When submitting a pull request, please make sure that all the CI checks are green. If not, please fix any issues first and only then ask for PR review. Details about continuous integration checks can be found here: CI Helm Charts.
This will benefit all of us. Notice that our CI checks dynamically discover the charts that changed in the PR and for each chart runs the same CI checks. This allows us to get quick feedback on the changes that you made and in case of any error to isolate the problem to a specific chart.
Be aware that the e2e tests are quite expensive in terms of resources and time (lint jobs). We do our best to keep the CI checks fast and reliable, but GitHub Actions are not always predictable. This is another reason and motivation for us to keep the PRs small and focused.
We strive to make our charts as idiomatic as possible. Please refer to the Helm best practices and help us to achieve and maintain this goal.
We develop our charts with backwards compatibility in mind. We use semantic versioning to manage the lifecycle of our charts.
It means the following, if the version of the chart is x.y.z
, then:
x
is the major version, and it is incremented when we make incompatible API changes;y
is the minor version, and it is incremented when we add functionality in a backwards-compatible manner;z
is the patch version, and it is incremented when we make backwards-compatible bug fixes.
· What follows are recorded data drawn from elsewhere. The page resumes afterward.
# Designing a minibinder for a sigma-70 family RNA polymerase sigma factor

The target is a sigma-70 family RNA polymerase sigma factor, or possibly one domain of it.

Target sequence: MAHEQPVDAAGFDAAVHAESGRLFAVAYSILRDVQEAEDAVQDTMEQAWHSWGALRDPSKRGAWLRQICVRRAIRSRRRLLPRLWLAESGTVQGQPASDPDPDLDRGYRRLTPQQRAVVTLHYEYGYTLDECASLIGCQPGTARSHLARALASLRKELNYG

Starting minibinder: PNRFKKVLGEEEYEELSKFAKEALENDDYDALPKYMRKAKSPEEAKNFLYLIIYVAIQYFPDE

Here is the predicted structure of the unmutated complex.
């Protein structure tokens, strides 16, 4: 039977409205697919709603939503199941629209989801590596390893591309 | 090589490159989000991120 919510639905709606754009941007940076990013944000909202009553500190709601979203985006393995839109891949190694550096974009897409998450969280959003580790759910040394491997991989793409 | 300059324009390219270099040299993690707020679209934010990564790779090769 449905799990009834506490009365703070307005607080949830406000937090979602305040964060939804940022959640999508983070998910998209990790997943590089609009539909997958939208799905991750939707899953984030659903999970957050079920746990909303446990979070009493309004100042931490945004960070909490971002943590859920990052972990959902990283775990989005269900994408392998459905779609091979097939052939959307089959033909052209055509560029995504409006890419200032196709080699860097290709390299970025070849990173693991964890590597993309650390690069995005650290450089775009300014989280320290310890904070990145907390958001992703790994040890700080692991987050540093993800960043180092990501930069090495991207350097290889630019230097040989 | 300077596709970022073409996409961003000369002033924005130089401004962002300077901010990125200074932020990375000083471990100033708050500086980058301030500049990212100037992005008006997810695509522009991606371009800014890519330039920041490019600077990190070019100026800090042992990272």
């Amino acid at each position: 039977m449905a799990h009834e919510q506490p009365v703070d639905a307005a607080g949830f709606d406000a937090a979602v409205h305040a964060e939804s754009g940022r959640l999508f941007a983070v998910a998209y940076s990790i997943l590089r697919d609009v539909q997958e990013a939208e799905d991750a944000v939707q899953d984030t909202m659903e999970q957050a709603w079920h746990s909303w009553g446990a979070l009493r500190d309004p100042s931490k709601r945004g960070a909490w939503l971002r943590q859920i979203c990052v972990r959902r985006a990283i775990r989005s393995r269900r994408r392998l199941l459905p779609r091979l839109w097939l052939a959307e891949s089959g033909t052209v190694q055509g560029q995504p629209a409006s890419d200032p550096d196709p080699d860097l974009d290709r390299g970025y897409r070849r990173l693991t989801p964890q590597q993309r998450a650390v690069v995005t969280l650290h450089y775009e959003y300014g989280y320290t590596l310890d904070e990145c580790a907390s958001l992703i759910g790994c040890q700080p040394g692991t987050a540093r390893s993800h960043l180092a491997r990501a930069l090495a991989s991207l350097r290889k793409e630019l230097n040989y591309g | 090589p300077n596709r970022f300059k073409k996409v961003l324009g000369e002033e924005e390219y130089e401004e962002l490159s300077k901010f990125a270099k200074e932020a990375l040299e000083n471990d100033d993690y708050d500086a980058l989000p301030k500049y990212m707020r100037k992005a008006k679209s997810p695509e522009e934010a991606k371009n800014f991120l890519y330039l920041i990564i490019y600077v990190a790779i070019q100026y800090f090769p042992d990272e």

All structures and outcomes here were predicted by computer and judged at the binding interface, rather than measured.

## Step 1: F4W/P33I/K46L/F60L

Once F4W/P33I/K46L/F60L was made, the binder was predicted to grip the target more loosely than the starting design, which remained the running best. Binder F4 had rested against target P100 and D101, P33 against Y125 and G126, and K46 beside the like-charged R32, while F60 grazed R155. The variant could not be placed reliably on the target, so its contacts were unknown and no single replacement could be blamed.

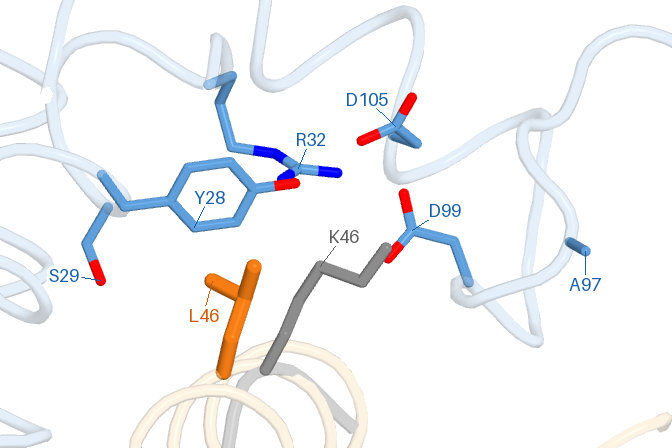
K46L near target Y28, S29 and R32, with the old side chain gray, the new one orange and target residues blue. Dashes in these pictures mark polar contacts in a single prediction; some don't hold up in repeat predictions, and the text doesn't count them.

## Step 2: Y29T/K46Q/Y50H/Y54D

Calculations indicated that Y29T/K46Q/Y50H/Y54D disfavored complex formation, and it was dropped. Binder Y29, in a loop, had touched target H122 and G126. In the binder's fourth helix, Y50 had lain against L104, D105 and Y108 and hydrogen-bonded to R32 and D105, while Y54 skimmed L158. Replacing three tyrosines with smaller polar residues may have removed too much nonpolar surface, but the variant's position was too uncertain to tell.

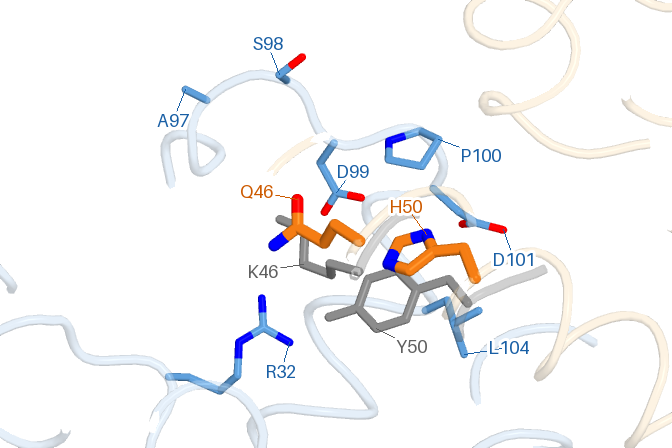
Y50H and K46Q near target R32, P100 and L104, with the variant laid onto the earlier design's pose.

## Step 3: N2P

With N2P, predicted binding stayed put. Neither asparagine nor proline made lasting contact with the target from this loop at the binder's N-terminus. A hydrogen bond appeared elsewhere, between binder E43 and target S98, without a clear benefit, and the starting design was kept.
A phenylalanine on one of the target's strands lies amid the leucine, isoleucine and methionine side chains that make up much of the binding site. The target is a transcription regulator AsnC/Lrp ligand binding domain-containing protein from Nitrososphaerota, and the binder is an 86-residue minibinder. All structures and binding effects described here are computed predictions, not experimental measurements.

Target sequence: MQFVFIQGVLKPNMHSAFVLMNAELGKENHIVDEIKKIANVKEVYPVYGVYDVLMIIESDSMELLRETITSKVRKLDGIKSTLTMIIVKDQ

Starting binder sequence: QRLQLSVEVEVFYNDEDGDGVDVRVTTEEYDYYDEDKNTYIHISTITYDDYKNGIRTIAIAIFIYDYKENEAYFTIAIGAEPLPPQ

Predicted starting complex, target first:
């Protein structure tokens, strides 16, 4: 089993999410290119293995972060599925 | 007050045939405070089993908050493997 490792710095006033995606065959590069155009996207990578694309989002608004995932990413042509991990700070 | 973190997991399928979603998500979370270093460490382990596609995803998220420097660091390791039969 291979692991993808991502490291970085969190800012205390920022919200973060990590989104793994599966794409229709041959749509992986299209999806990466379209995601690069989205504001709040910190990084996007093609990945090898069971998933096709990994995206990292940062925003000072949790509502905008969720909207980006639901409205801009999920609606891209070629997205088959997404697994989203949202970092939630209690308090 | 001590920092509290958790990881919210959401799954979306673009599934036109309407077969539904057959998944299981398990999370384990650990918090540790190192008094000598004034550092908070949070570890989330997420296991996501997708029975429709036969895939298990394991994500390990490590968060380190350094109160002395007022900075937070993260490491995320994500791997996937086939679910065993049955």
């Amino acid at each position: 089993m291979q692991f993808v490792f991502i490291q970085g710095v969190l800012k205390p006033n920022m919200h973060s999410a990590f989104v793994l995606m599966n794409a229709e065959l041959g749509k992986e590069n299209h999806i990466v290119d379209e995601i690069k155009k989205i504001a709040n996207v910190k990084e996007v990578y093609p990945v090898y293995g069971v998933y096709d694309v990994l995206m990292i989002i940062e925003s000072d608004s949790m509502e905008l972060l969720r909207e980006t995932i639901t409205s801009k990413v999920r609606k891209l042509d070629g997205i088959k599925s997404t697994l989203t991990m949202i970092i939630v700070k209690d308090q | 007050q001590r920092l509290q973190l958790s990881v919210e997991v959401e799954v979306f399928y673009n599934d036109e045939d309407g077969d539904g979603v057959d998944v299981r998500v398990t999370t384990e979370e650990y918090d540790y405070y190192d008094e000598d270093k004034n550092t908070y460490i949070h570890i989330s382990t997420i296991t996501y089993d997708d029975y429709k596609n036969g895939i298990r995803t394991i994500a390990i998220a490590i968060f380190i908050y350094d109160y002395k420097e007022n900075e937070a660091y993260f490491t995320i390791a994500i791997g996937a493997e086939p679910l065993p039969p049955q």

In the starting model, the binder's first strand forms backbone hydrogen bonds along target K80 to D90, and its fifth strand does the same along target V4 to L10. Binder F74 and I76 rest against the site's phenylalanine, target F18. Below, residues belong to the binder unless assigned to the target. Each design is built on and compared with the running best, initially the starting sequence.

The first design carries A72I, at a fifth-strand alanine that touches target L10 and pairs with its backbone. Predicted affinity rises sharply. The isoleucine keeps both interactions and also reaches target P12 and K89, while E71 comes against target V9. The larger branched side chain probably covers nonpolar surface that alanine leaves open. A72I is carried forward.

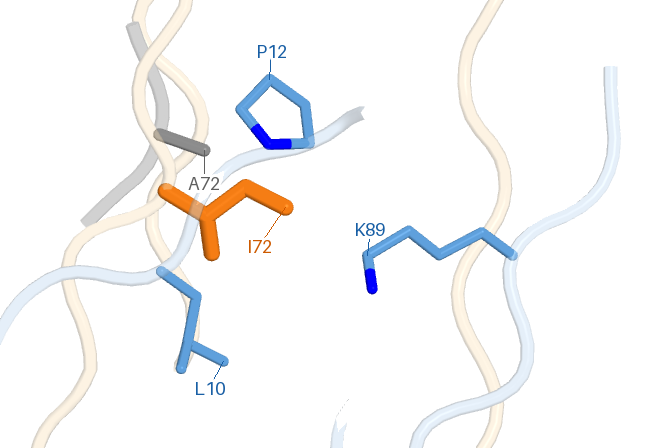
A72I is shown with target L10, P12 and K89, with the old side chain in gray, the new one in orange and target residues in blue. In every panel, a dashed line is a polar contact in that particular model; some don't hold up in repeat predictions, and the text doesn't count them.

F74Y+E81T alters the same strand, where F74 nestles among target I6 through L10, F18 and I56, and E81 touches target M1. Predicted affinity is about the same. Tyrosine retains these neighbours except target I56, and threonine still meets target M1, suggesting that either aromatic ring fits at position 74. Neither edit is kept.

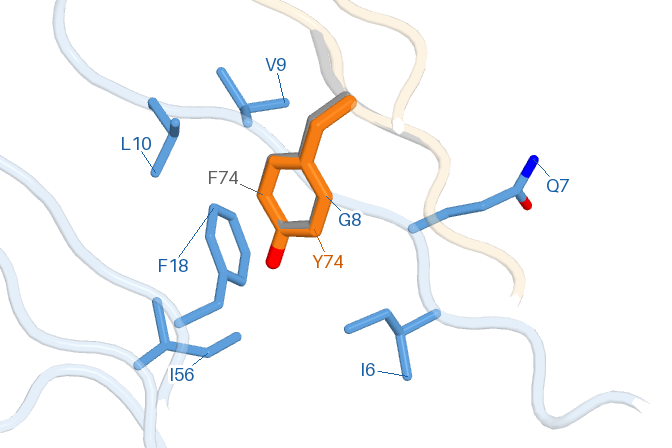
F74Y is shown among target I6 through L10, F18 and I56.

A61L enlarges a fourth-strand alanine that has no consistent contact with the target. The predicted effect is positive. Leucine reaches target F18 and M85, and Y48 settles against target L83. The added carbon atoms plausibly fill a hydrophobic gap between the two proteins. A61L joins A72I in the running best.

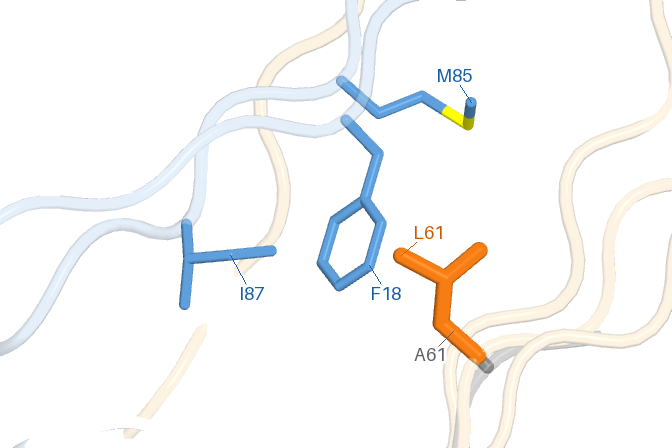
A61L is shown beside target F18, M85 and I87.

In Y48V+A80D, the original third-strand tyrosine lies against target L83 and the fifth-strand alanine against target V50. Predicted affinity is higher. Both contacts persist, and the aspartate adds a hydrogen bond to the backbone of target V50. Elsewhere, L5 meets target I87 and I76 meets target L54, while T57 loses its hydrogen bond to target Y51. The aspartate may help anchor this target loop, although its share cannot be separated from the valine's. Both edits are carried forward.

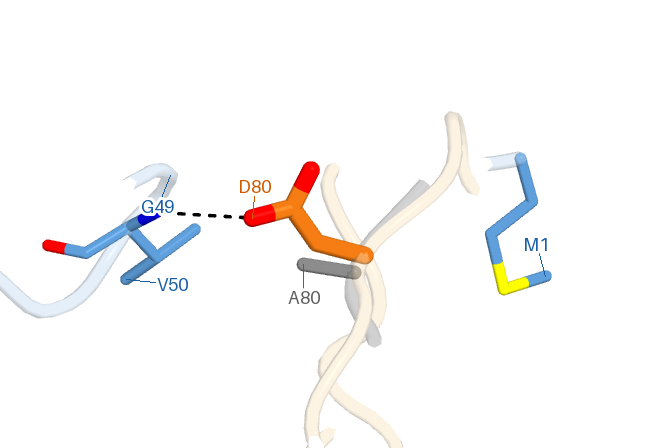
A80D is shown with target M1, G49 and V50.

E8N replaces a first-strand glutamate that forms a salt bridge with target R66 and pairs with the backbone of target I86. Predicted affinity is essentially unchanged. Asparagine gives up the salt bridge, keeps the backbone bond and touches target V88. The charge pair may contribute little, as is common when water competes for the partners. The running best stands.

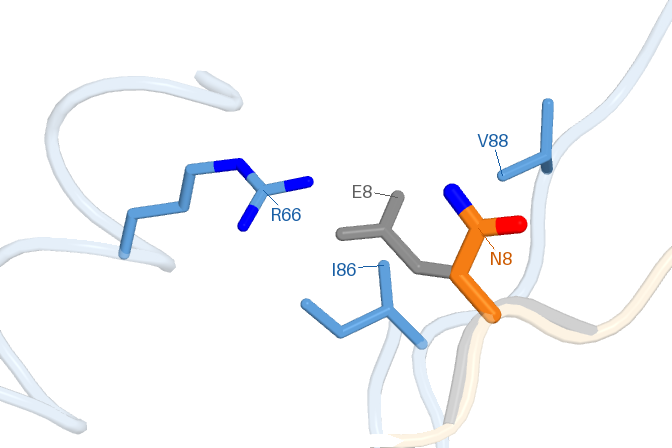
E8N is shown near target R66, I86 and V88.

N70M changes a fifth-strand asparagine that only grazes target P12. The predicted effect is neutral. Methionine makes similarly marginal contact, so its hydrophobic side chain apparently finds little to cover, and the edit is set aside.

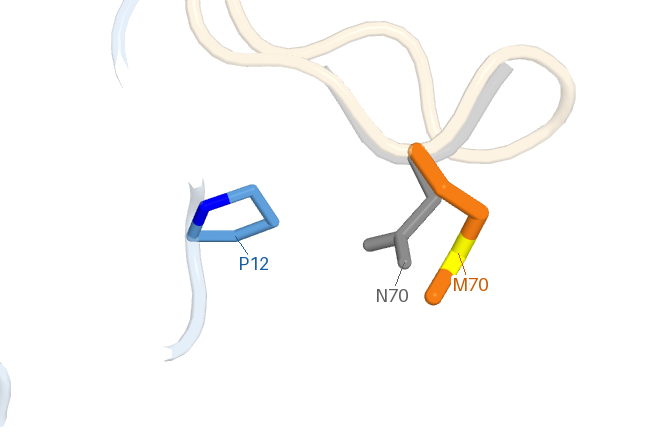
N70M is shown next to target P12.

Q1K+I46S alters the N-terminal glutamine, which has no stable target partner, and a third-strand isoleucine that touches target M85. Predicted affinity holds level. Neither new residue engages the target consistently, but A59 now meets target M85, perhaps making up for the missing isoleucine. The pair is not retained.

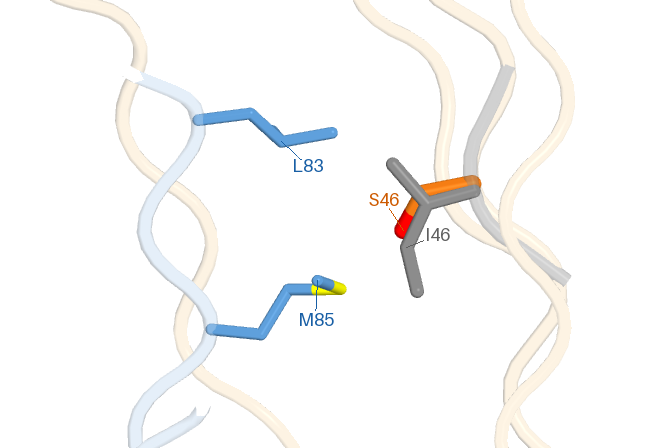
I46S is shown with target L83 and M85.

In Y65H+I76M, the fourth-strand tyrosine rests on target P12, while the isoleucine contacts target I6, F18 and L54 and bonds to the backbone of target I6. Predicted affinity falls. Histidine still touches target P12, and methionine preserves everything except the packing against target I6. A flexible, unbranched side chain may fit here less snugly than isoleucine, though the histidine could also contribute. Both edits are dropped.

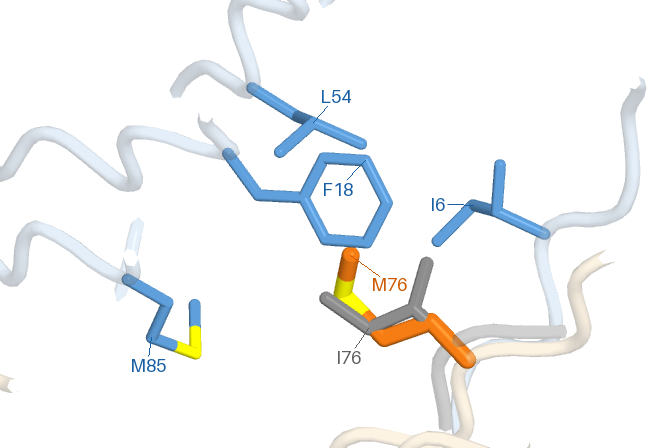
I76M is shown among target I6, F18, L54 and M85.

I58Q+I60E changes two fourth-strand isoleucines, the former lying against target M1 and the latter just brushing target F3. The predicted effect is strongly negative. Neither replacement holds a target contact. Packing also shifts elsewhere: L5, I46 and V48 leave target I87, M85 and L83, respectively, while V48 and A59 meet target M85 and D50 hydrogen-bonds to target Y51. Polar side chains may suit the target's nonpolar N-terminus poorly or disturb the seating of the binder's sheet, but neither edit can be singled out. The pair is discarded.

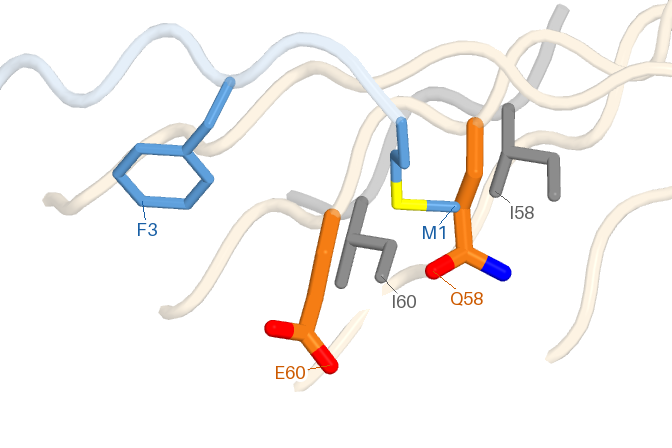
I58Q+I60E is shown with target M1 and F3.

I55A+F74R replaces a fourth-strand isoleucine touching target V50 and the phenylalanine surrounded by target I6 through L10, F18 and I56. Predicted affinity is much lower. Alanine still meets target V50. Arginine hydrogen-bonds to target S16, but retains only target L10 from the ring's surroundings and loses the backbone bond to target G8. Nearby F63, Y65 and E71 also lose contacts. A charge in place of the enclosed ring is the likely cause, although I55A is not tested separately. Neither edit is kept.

As any other development ecosystem, Helm as well has its own unit testing framework. We use helm-unittest. It is a plugin for Helm that allows to run TDD-style tests against the templates of a chart.
If you never heard of this tool, get started here.
For example, refer to the kubernetes-stateful-chart/tests for testing examples with Helm Unit Testing tool.
We use kind to provision a local Kubernetes cluster. For your information, this configuration contains a simple declarative configuration of a desirable local Kubernetes cluster. In addition to Kind, we use chart-testing. It allows us to lint the chart and to deploy it to the local Kubernetes cluster. Notice that our Continuous Integration checks are based on the same tools. To get a concrete context, please familiarise with the CI Helm Charts.
Each chart contains the release.json
file that describes in what repository the chart is published. The release.json
file
represents a specification of one or more repositories where the chart is hosted as an OCI package.
We recommend adding a new chart to the alpha
repository first. This helps to introduce the chart into the graduation
funnel.
In summary, to release a new chart, only the release.json file needs to be added to the chart and this configuration file needs to specify the repository where the chart must be published. At the moment, dynamic remote repositories are not supported yet.
The template for pull requests is available in the .github
folder. Please use it
when submitting a pull request. Help the maintainers to get the context of your contribution right away.
Update the template if necessary. We are open to suggestions and improvements.
We use GitHub Actions to automate administration tasks in this repository. All the workflows can be found in the .github/workflows folder.
If a workflow begins with lib-*
prefix, then it means that this workflow is a library workflow. It is a reusable workflow
that does not exist on its own, but it is used by other workflows. For example, the lib-list-changed-charts.yaml.
This workflow is used, for example, by the ci.yaml and by upload.yaml workflows.